不怪他小气,是沈明涵这个人太狐狸了,同期三个混出来的人里面,他最受女人欢迎。
白白的皮肤,温和中带些儒雅的气质,一点都不像混黑道的人,可偏偏就是很有手段,阴险狡诈。
“你今天未免出现的太及时了吧?老子接电话时差点以为是你干的了!无事献殷勤,非歼即盗,找老子过来到底什么事?”
涂轻语本来想纠正许初河的说法,然而男人后面的话一出口,便将她的注意力吸引过去,挑玻璃的动作都停顿住,望向沈明涵。
察觉到她投来的目光,沈明涵调皮的眨眨眼,对许初河解释道,“我本来是想提醒一下哥哥的,古砌的人最近很不老实,因为上次哥哥带走成子的事,对你很不满呢。”

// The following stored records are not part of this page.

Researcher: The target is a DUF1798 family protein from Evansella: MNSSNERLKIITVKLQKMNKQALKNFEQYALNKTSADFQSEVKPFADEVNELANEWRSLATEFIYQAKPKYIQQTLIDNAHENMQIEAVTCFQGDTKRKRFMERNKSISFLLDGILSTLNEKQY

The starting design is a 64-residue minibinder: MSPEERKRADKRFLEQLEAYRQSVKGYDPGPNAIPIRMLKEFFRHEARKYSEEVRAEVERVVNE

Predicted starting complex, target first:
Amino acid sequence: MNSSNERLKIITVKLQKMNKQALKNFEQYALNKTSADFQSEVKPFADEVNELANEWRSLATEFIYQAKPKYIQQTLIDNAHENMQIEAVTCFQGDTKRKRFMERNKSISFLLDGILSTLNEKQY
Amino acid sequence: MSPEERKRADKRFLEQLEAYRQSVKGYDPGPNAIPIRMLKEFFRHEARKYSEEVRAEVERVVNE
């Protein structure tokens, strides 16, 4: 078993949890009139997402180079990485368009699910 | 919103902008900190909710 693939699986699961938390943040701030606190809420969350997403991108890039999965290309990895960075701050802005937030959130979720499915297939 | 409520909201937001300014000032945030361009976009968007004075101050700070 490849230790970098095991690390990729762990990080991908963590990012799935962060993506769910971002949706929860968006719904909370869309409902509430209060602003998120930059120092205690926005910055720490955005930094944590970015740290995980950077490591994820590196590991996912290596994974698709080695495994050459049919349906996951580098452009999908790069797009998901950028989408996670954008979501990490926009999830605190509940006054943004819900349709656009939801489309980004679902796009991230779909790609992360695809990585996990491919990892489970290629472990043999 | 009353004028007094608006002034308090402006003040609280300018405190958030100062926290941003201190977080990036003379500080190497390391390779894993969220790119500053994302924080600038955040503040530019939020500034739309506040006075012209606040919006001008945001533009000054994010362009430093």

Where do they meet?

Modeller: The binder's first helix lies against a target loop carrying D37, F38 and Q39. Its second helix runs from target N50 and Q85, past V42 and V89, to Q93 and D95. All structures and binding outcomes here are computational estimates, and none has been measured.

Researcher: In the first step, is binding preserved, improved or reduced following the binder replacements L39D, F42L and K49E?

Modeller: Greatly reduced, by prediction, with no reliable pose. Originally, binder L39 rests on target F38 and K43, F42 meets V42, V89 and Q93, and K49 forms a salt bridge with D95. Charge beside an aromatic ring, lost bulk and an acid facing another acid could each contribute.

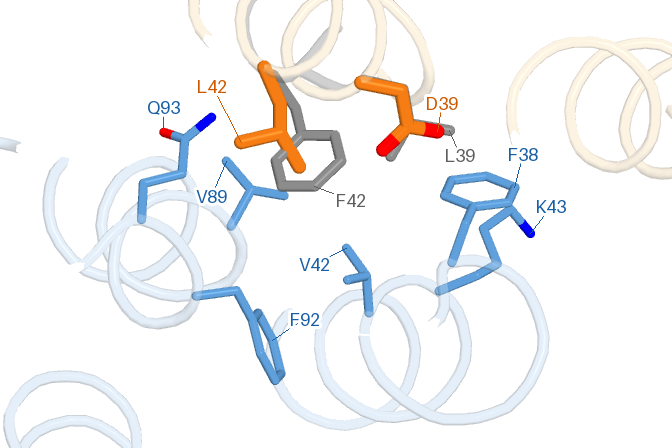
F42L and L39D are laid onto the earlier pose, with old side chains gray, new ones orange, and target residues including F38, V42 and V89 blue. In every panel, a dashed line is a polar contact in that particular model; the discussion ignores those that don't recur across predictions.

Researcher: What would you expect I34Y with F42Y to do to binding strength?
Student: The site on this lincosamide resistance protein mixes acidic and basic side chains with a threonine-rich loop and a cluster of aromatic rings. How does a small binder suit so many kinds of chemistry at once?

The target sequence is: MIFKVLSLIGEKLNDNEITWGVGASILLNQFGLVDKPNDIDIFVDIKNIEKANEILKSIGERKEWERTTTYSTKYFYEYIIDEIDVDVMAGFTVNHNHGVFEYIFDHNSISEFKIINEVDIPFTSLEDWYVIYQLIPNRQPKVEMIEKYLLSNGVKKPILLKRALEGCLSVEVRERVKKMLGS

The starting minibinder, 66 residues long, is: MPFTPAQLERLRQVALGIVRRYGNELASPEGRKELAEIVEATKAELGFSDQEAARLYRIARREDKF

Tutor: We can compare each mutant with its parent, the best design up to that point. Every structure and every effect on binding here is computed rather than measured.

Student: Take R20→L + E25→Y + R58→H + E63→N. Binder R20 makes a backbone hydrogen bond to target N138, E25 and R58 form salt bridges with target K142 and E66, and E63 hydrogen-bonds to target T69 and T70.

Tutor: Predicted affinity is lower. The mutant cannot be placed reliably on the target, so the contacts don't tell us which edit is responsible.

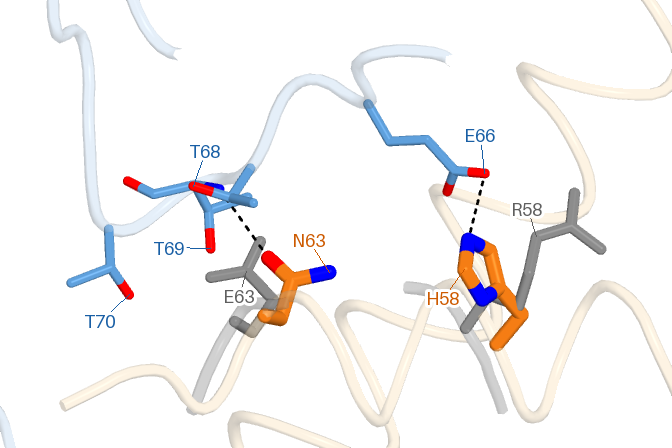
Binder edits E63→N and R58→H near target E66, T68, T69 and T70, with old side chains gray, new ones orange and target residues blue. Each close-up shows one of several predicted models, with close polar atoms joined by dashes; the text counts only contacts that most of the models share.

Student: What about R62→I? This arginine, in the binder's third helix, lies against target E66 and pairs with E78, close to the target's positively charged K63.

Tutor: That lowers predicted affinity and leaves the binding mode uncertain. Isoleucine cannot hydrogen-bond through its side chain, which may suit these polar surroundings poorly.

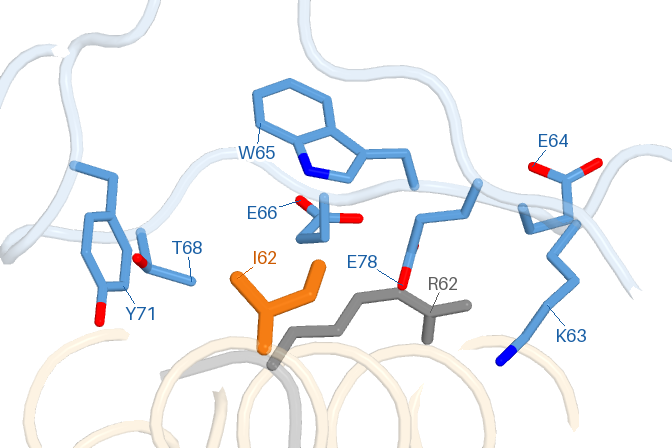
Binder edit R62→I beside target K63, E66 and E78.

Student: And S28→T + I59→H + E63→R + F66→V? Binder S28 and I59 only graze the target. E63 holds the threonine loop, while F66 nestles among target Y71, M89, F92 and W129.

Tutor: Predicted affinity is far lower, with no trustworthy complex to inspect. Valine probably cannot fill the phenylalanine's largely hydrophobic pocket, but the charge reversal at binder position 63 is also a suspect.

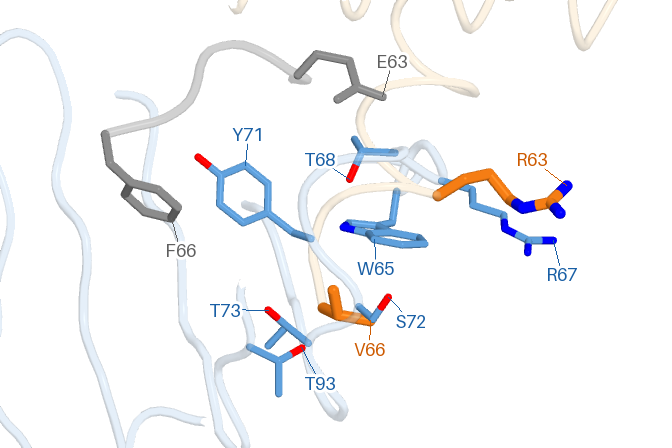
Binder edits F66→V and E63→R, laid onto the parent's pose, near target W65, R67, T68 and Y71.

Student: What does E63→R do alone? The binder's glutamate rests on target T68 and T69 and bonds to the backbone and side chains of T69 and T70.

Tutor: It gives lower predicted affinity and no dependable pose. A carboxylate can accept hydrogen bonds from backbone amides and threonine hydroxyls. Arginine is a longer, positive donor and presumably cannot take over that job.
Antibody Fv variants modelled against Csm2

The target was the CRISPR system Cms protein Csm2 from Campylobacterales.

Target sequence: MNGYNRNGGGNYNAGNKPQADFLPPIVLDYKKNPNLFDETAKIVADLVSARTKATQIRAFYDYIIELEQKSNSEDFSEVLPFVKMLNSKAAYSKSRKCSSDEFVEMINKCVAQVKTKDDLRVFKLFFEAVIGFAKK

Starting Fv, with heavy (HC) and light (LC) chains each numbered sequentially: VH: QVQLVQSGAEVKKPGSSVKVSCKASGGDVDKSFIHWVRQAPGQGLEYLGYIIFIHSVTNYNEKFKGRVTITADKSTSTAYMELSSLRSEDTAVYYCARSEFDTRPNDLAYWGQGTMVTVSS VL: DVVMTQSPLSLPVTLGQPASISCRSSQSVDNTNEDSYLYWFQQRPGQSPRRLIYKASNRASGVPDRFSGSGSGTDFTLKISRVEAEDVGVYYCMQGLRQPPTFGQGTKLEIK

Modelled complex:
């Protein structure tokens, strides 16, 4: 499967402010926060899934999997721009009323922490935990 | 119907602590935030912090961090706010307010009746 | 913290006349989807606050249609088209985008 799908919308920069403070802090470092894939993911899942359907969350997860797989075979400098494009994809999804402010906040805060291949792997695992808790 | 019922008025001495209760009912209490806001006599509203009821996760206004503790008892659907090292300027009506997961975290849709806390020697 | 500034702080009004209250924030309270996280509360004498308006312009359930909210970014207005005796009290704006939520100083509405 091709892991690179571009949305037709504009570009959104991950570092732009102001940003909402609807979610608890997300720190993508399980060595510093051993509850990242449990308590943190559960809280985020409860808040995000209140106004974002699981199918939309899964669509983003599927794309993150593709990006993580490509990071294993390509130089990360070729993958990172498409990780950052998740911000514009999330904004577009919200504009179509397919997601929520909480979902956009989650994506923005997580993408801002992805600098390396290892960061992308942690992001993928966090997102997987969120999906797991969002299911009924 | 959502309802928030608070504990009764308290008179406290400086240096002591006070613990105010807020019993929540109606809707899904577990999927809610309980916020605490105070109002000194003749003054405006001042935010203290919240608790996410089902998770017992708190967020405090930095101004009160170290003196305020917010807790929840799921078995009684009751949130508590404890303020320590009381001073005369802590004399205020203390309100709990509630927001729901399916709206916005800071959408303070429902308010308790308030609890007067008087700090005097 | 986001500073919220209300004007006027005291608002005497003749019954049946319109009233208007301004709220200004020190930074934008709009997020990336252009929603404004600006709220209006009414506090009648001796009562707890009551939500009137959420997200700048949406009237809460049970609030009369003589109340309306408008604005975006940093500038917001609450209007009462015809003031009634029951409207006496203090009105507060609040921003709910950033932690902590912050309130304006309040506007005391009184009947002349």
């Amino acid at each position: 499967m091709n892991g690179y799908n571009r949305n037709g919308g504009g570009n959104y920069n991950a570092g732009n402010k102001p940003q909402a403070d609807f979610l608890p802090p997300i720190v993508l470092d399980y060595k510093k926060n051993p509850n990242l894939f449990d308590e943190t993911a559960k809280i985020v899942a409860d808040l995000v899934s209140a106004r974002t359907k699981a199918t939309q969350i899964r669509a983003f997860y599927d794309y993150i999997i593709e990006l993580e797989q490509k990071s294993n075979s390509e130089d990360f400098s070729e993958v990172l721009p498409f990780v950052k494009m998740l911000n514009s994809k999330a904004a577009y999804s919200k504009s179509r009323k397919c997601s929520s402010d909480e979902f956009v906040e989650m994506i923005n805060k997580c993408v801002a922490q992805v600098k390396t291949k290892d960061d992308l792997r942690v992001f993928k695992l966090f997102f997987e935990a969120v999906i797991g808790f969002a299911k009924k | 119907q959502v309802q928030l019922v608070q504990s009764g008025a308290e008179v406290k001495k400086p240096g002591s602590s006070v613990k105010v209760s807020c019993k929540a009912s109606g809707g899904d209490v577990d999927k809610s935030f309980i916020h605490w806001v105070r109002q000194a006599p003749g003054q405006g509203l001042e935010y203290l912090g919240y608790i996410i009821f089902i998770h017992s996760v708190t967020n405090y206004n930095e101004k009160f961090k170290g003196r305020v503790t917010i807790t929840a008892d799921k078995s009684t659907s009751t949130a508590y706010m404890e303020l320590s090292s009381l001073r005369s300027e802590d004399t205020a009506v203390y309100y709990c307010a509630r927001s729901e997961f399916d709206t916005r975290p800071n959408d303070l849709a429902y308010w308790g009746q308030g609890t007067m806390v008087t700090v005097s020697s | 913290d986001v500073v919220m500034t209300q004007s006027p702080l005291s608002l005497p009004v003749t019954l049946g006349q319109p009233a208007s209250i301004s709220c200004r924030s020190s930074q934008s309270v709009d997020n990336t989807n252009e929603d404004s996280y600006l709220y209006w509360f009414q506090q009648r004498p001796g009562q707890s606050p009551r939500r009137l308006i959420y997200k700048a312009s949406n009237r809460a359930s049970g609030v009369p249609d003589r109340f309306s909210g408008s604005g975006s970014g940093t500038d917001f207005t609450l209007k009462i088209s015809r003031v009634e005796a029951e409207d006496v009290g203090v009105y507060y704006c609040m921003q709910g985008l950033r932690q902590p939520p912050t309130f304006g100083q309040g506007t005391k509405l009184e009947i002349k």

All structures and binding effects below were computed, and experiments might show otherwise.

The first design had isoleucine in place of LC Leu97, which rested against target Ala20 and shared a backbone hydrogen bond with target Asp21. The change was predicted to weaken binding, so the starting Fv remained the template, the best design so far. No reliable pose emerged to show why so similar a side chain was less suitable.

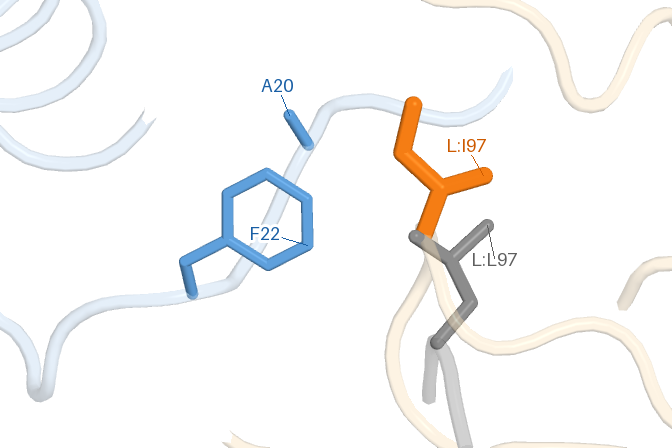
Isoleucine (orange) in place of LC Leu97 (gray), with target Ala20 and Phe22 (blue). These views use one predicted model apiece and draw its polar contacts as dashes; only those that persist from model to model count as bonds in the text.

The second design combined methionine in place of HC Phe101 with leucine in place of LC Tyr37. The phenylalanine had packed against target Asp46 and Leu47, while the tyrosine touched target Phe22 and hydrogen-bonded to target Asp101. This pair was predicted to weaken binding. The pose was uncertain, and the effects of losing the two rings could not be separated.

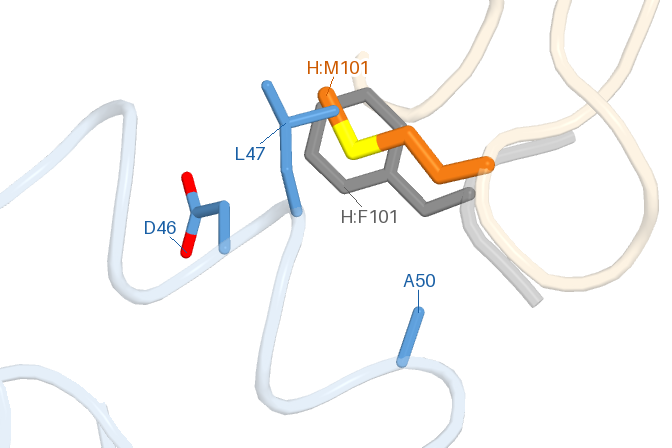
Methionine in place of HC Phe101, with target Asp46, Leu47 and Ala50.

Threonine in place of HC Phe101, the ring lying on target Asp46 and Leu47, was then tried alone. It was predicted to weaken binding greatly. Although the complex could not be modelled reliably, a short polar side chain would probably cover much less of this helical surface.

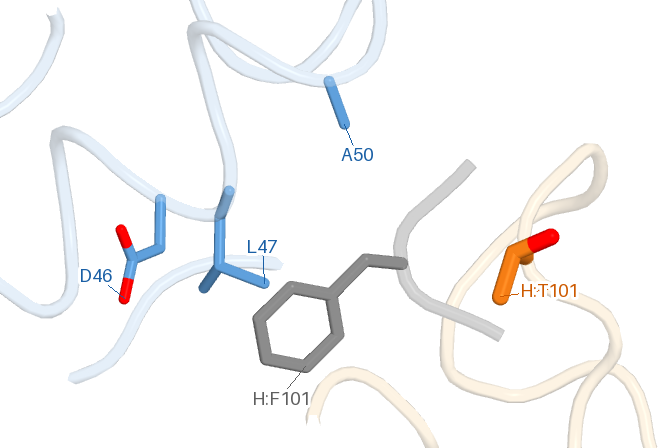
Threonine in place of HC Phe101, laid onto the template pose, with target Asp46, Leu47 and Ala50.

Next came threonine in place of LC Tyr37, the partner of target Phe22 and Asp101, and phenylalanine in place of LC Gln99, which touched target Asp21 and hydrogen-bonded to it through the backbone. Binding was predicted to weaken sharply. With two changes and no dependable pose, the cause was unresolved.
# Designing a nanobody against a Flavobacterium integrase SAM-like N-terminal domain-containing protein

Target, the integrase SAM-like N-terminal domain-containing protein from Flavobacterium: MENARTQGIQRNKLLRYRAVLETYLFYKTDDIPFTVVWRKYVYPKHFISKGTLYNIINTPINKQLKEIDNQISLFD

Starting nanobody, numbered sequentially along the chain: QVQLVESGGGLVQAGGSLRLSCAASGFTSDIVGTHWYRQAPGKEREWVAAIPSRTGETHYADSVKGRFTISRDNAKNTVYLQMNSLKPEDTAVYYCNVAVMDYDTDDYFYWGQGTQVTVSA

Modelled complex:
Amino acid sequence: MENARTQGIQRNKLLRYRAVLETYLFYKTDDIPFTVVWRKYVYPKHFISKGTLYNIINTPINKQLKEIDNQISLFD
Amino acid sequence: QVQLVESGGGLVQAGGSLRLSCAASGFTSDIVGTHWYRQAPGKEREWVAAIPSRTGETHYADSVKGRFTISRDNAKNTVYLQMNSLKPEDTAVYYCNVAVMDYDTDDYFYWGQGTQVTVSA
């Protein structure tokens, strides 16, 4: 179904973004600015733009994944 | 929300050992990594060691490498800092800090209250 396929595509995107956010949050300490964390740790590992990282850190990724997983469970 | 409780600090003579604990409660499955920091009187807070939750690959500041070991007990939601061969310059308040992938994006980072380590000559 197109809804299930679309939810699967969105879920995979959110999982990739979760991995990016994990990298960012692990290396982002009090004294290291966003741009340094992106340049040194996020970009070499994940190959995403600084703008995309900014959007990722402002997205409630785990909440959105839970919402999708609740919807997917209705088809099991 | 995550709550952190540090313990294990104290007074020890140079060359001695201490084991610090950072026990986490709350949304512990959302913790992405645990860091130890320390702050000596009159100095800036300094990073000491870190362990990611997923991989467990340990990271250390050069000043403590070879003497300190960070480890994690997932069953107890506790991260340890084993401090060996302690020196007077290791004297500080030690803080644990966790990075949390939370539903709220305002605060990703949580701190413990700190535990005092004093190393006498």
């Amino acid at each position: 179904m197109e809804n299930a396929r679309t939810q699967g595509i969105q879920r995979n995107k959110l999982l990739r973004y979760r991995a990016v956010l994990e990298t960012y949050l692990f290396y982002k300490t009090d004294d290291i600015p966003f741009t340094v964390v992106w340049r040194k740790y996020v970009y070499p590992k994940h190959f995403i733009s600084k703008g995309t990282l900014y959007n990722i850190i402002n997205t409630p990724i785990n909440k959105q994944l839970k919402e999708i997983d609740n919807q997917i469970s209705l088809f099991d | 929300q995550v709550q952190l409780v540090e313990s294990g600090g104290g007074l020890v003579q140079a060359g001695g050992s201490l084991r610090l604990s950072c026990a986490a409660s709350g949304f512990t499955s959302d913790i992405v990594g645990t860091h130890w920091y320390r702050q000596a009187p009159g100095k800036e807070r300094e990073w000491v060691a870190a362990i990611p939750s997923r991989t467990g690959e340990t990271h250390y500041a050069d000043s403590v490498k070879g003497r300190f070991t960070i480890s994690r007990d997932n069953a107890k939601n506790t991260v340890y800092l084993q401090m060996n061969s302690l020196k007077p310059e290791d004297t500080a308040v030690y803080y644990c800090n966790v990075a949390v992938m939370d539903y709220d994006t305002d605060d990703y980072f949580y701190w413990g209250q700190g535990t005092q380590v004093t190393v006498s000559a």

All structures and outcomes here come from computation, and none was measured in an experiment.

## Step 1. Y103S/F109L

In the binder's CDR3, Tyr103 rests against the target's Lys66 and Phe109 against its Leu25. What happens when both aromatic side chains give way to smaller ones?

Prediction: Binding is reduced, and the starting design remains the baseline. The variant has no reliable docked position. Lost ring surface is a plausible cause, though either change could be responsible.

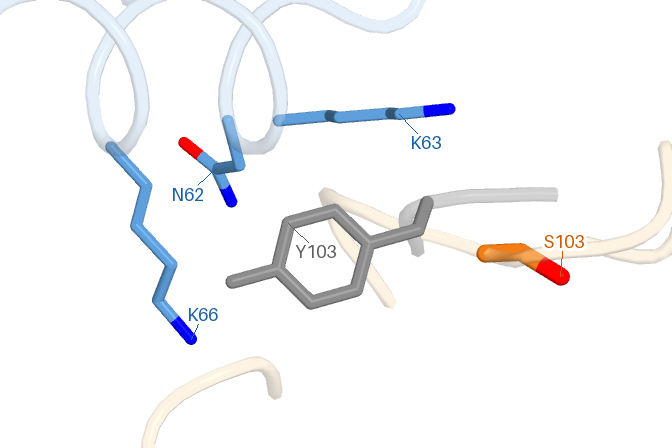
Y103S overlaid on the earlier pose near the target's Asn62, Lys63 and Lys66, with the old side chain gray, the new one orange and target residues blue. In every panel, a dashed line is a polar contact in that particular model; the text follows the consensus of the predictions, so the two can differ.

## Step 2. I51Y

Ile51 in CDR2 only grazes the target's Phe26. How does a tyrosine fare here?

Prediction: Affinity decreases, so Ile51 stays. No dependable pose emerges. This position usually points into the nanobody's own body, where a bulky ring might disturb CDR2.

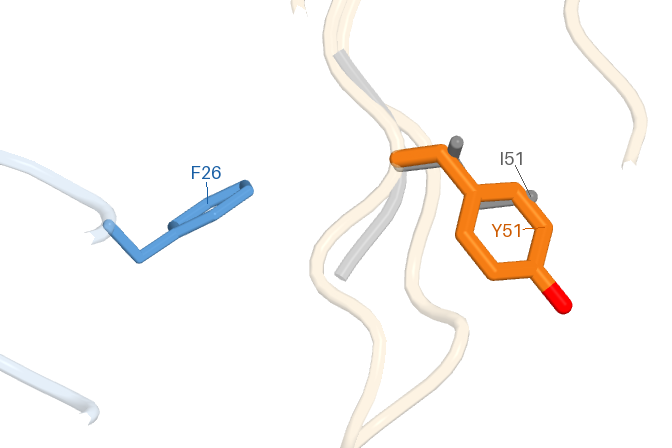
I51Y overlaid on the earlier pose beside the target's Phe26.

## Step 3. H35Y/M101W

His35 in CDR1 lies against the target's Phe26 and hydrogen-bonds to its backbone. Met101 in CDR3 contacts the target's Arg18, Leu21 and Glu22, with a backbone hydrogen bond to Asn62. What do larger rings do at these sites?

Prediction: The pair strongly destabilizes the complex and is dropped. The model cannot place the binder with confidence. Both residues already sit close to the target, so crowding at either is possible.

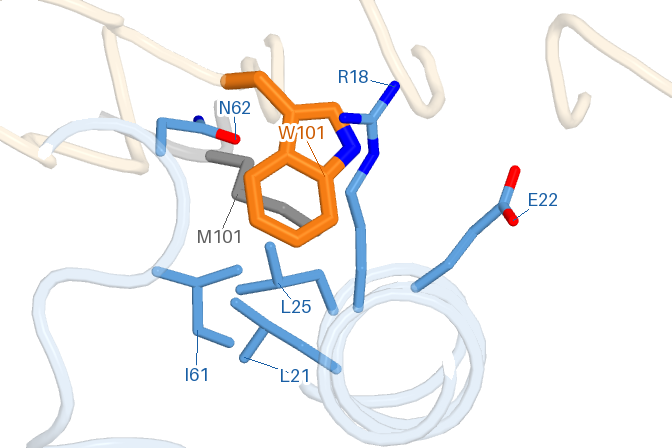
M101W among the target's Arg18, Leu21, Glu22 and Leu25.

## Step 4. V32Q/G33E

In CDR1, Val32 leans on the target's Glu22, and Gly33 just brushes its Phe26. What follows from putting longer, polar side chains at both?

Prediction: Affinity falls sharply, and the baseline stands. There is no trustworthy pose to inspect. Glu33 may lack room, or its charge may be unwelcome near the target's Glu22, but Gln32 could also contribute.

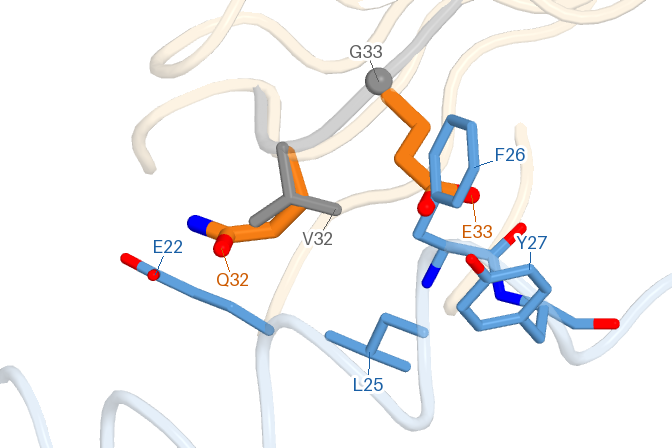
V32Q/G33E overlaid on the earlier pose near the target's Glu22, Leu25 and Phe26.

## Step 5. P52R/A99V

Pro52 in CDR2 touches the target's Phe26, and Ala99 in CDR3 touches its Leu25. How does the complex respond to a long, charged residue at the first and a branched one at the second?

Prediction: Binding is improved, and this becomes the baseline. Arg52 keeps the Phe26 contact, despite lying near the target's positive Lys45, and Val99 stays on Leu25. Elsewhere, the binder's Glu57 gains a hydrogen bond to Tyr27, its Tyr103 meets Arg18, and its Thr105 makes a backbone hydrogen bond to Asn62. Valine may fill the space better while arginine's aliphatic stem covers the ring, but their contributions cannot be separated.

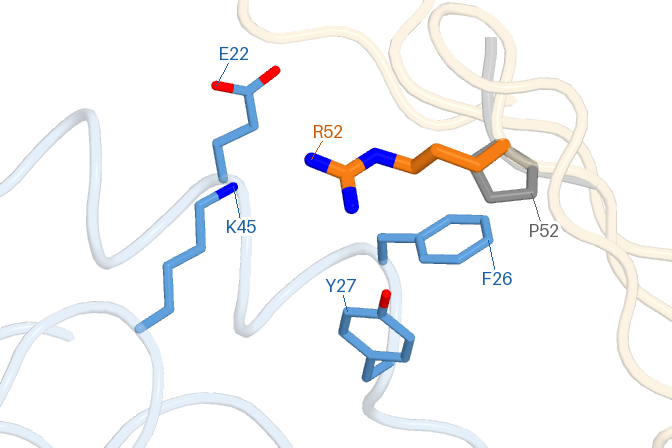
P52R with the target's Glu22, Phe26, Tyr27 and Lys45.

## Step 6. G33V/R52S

顿了顿,他意有所指道,“就是不知道这是他自己的意思,还是干爹的意思了。”
这个干爹指的是谁,不言而喻。
古砌、许初河与沈明涵三人,都是十几岁起便跟在沈骁身边的,那人还不是老大的时候就跟着,到现在,沈骁雄据一方,三人也成为他的左膀右臂,替他管理手下事务,分工明确。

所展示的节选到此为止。